Now it seems SciFi is giving the same “re-imagining” treatment to Alice in Wonderland, according to Maureen Ryan, with Kathy Bates as the Queen of Hearts

Tim Curry will play Dodo, Colm Meaney (“Star Trek: Deep Space Nine”) will play the King of Hearts and Alessandro Juliani (Felix Gaeta on “Battlestar Galactica”) will be the 9 of Clubs….

Among the other actors in the cast are Philip Winchester (“Crusoe”) as Jack of Hearts, Matt Frewer (“Watchmen”) as the White Knight and Andrew Lee Potts (“Primeval”) as “Hatter.”

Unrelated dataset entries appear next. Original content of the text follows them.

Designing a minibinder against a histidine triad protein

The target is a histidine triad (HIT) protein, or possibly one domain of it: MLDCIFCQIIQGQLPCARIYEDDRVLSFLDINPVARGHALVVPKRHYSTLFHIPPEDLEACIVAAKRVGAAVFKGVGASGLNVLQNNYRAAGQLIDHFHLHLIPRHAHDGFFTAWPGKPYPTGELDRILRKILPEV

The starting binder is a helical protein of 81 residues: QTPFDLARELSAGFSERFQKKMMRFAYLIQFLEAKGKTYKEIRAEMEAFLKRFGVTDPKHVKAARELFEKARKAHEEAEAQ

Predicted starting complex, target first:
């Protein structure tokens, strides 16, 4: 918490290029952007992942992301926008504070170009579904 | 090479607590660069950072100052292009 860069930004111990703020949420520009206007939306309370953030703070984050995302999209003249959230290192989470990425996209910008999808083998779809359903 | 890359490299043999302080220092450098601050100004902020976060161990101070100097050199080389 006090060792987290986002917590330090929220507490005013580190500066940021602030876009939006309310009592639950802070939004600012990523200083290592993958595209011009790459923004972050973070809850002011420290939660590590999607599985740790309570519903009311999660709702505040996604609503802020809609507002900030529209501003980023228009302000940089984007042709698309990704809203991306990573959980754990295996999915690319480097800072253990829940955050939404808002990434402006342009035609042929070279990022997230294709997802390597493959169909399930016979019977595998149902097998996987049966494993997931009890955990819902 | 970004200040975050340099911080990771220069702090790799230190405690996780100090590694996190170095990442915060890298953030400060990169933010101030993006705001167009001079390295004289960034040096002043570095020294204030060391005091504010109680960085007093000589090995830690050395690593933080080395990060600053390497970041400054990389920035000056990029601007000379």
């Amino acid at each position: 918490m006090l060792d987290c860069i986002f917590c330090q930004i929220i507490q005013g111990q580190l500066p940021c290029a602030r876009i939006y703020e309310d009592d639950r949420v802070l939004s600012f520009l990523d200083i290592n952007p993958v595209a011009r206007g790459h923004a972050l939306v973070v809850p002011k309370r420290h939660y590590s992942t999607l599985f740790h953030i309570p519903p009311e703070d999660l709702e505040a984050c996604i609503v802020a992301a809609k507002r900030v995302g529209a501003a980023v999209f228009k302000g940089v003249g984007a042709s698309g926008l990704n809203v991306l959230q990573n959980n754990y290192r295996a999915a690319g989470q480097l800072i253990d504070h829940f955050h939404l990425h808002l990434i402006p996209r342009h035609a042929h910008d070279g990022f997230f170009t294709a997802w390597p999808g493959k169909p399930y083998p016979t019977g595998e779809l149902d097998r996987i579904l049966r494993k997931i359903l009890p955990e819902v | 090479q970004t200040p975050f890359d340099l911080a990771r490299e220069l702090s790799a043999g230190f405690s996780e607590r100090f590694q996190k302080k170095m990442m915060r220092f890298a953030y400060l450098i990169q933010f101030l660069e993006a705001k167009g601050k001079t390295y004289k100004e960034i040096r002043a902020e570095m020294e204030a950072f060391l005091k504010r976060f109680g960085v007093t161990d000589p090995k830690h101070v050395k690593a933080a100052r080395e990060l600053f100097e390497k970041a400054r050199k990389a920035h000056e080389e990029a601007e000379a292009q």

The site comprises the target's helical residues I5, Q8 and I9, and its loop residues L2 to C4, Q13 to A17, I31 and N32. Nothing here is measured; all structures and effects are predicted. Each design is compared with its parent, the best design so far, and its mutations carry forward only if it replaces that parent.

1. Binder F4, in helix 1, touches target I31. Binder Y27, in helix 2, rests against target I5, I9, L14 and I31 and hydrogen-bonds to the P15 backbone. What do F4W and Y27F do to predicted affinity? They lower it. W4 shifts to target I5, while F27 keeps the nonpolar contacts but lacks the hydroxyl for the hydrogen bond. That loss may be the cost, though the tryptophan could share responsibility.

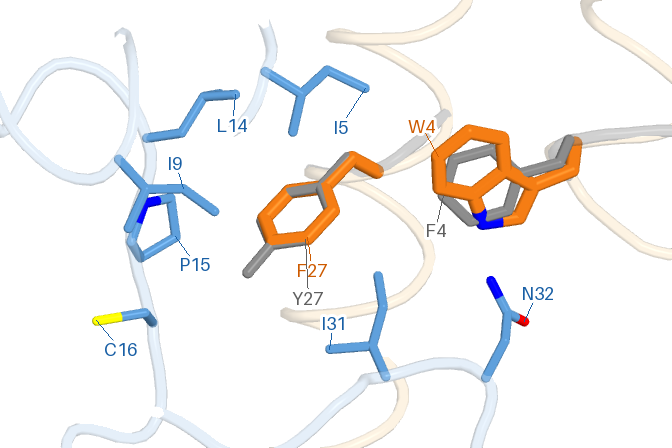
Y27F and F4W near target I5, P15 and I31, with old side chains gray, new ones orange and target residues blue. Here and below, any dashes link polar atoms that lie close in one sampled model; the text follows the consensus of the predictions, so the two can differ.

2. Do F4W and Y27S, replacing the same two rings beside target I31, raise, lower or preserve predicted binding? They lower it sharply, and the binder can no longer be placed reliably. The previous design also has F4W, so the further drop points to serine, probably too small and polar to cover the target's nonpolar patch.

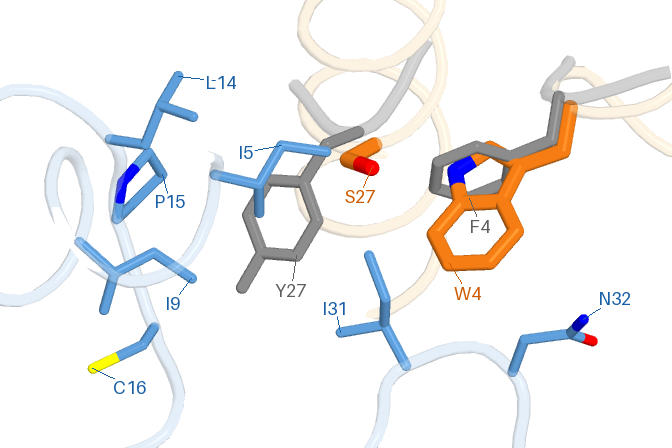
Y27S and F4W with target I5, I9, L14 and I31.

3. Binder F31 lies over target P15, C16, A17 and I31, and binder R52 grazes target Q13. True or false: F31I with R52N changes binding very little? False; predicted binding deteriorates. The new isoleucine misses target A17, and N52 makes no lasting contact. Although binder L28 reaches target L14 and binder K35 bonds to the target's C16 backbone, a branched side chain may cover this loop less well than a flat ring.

Some nice casting, but here’s the thing: have enough science-fiction/fantasy fans (people who usually watch this kind of TV) read Alice in Wonderland/Through the Looking-Glass to appreciate what’s being done here? Assuming it’s done with even as much imagination and wit as Tin Man? Every year I poll students in first-year comp classes and/or British Lit. surveys–how many have read Alice? Usually the maximum number is three or four. A few others will say they have seen the animated movie. Alice is already a classic of fantastic imagination…how much wackier can you make it? Or will they try to sort of “un-wack” it by making everyone metaphorical? Arg.

Will the new version include “Jabberwocky“? I hope so!